Retrouver ses vingts ans… A quel prix ?
Raphaël fête ses quarante ans avec Sophia, sa compagne, et ses amis. Parmi les cadeaux, il trouve un paquet anonyme qui contient une cassette VHS. Sur celle-ci, une scène vieille de vingt ans où Marie et lui font le serment de passer la nuit de leur quarante ans ensemble, à Rome. Malgré les dégâts que son geste va occasionner, il n’hésite pas et part pour le lieu du rendez-vous avec Marie, dont il est encore amoureux. Et la rencontre a lieu. Mais que reste-t-il de sa jeunesse, de leurs vingt ans, des élans de cette époque ?
Jim propose une superbe et profonde réflexion sur le temps qui passe, sur l’évolution des êtres, des personnalités, sur les changements qui s’opèrent en fonction des rencontres, des choix à faire… Il analyse l’évolution des souvenirs par rapport à la réalité, leur importance et les effets d’une nostalgie pour un temps ancien où tout semblait possible. À travers son récit, il évoque quelques-unes des questions fondamentales qui peuvent rythmer, séquencer la vie d’un individu. Quel poids faut-il attacher aux souvenirs ? Faut-il revenir vers le passé ou se tourner vers l’avenir et continuer de construire, vaille que vaille, sa vie avec les partenaires du moment ? Il développe aussi l’éternelle insatisfaction de l’être humain qui pense que l’herbe est toujours plus verte ailleurs, que les autres ont la meilleure part et qui, en matière d’amour, pense comme Paul Morand : “Elle était belle comme la femme d’un autre.”
Mais l’auteur n’exonère pas son héros d’interrogations, sur le bien-fondé de son coup de tête, des dégâts collatéraux qu’une telle décision engendre obligatoirement. S’il part de la situation, somme toute assez banale, d’hommes qui quittent leurs femmes, de femmes qui partent, il assortit celle-ci d’une réflexion approfondie sur les sentiments, sur la culpabilité ressentie : “Est-ce qu’on est condamné à être infidèle pour vivre des choses fortes ?” ou “Aimer, est-ce souffrir inévitablement ?“
Il illustre son propos d’un dessin élégant, fin, rehaussé de couleurs douces, chaudes, faisant vibrer la lumière qui baigne tout le récit, générant une atmosphère à la fois de gaité et de mélancolie.
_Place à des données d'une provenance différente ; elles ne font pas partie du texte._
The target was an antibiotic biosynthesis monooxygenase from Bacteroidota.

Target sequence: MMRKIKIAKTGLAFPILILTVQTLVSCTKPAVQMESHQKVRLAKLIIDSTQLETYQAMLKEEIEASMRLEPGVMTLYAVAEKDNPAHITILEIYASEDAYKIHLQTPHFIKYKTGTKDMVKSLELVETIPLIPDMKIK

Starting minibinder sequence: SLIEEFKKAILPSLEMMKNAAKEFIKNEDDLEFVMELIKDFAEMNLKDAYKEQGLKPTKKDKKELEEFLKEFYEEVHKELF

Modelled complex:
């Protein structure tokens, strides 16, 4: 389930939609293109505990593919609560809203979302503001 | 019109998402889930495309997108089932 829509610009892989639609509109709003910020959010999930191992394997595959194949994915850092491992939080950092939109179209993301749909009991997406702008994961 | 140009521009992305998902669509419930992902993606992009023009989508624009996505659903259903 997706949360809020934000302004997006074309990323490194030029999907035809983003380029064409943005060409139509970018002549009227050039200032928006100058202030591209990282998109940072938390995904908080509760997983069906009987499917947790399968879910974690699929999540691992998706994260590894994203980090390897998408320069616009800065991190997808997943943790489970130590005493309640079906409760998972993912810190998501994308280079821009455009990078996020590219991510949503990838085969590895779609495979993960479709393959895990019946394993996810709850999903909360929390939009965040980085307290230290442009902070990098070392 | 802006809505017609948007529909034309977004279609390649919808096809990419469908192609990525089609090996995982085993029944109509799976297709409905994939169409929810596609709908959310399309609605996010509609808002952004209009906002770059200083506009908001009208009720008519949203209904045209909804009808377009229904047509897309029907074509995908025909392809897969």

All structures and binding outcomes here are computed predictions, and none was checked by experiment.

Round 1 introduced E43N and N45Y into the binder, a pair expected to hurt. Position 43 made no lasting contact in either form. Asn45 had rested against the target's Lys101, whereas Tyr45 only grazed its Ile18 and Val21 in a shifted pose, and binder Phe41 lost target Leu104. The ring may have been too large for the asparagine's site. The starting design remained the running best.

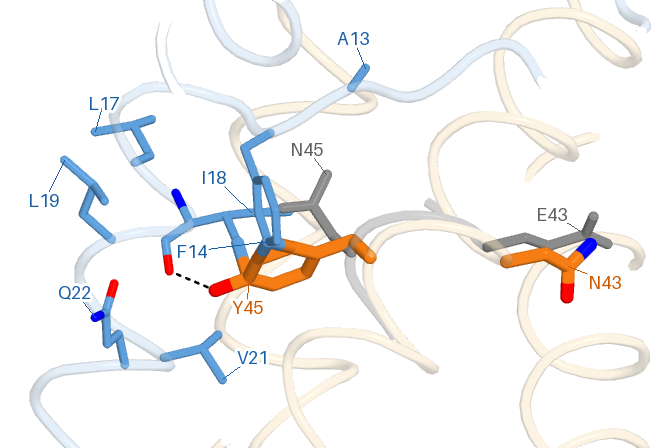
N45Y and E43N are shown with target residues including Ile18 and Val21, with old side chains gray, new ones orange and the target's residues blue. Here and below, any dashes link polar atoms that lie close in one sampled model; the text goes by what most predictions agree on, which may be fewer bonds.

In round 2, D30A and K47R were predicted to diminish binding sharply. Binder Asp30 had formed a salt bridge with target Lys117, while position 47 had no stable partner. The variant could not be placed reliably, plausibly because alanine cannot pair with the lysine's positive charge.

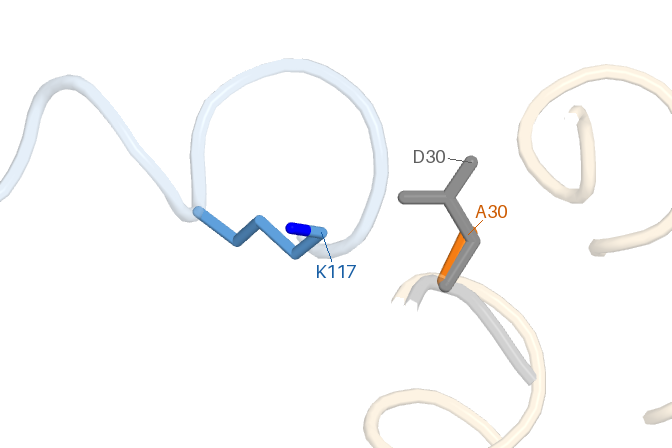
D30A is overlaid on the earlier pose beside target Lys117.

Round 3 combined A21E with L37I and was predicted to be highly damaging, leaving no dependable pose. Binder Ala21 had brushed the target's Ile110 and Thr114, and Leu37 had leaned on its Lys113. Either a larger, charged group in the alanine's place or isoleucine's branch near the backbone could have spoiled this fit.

Un diptyque d’une grande qualité par l’originalité de l’idée de base, par son traitement et le développement de ses implications, par le graphisme qui retranscrit toute la fragilité des personnages. La numérotation de l’éditeur avec Cycle 1 (2/2) laisse-t-elle augurer d’une suite ? Si oui, quelle suite pourrait donner Jim sans dénaturer sa belle histoire ? N’y aura-t-il pas redondance ?
serge perraud
Jim (scénario, dessin et couleur), Une nuit à Rome, « Livre 2 », Bamboo, coll. Grand Angle, octobre 2013, 104 p. – 17,90 €.